Like Bryant, Milam spent many years in Texas after the trial. Like Bryant, he eventually returned to his home state. He lived in Greenville and worked in construction until his illness made it impossible.
“My father never said much to me about it and I never asked,” says Milam’s son, Bill, a 34 year-old Greenville truck driver who attended his father’s trial along with his brother, Harvey, who was 2 years old at the time.
“I don’t have any memories of it at all,” Bill Milam says of the trial in Sumner. “I was so little, didn’t none of it affect me. I never wanted to get involved in it. Most folks I know had never said anything about it.”

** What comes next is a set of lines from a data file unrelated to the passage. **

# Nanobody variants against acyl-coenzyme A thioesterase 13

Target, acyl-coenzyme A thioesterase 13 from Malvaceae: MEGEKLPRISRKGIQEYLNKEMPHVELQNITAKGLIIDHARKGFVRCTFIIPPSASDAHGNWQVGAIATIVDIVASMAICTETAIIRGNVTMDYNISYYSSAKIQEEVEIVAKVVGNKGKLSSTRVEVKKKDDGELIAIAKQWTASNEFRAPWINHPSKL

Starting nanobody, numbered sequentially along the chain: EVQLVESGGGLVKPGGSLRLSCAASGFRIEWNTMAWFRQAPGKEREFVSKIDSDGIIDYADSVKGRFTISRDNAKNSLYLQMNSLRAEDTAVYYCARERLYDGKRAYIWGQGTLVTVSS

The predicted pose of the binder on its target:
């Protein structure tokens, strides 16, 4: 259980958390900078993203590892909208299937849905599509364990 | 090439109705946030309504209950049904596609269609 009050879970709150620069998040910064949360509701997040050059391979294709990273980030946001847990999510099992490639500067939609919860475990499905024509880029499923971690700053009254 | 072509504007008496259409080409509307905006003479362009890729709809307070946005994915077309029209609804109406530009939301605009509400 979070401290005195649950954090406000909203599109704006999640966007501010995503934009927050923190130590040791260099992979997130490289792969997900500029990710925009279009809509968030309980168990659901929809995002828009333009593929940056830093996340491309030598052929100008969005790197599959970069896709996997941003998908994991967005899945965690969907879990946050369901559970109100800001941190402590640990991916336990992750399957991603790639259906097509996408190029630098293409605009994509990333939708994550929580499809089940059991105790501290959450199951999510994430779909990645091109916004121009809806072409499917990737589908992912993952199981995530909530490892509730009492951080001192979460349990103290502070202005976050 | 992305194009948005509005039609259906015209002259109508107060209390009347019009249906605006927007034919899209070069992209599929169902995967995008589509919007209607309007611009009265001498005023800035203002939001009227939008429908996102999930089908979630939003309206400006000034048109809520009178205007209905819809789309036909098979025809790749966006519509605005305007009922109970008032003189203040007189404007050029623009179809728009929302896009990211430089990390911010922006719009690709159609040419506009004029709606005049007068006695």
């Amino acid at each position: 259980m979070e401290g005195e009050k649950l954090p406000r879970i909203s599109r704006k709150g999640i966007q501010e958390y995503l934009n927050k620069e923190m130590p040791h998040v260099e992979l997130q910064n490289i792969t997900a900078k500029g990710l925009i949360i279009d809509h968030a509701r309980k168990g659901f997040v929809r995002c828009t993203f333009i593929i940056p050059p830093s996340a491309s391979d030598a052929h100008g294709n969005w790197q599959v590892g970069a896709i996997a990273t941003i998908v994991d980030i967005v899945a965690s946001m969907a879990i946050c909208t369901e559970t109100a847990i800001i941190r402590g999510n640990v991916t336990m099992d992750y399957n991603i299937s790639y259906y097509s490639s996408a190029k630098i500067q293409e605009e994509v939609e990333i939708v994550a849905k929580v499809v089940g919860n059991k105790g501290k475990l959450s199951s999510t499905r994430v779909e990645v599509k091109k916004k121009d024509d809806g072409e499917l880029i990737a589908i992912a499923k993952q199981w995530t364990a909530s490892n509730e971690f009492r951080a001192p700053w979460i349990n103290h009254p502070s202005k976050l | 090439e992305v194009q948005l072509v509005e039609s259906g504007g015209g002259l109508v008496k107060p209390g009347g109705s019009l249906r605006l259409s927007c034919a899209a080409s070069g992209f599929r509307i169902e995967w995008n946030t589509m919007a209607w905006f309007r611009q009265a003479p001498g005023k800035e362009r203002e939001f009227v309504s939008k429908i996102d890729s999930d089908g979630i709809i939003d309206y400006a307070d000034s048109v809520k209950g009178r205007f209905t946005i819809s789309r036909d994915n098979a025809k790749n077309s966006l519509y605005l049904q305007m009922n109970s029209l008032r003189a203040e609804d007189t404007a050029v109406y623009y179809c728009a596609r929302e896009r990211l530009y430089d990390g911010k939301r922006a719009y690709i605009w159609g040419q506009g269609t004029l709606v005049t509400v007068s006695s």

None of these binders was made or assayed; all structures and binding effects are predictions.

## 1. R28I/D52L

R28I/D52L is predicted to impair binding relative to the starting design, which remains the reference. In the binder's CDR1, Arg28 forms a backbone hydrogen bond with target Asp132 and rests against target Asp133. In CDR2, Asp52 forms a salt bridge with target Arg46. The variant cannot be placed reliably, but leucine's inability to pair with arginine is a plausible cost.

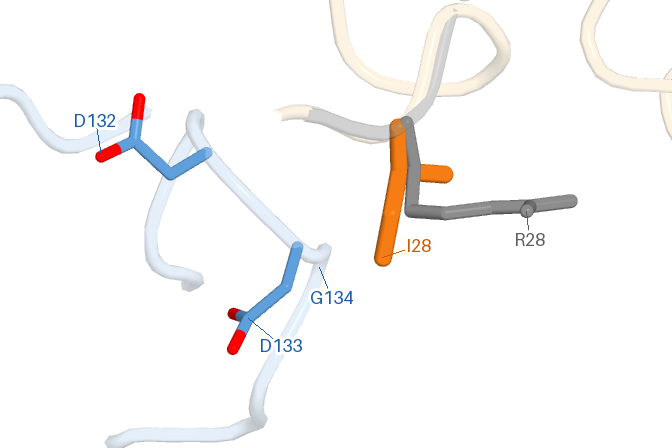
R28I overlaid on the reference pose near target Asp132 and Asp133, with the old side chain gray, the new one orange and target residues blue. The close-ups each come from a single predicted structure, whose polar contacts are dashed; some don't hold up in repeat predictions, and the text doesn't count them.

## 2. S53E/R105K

Bill Milam is single. Harvey is married and has three children, but Bill wouldn’t say where his brother lives.
Bryant’s son, Frank, shields his mother from publicity. “She doesn’t want to make any comment on anything and she doesn’t want anyone to try to contact her,” he said.
Bryant still fears economic and physical retaliation for the 30-year-old incident and refuses to have his picture taken or to have the location of his store revealed.
“This new generation is different and I don’t want to worry about a bullet some dark night,” he said. “This store is all I have now, that and my disability check.”
Does he have any personal regrets about what happened in 1955?
“You mean do I wish I might wouldn’t have done it? I’m just sorry that it happened,” Bryant said.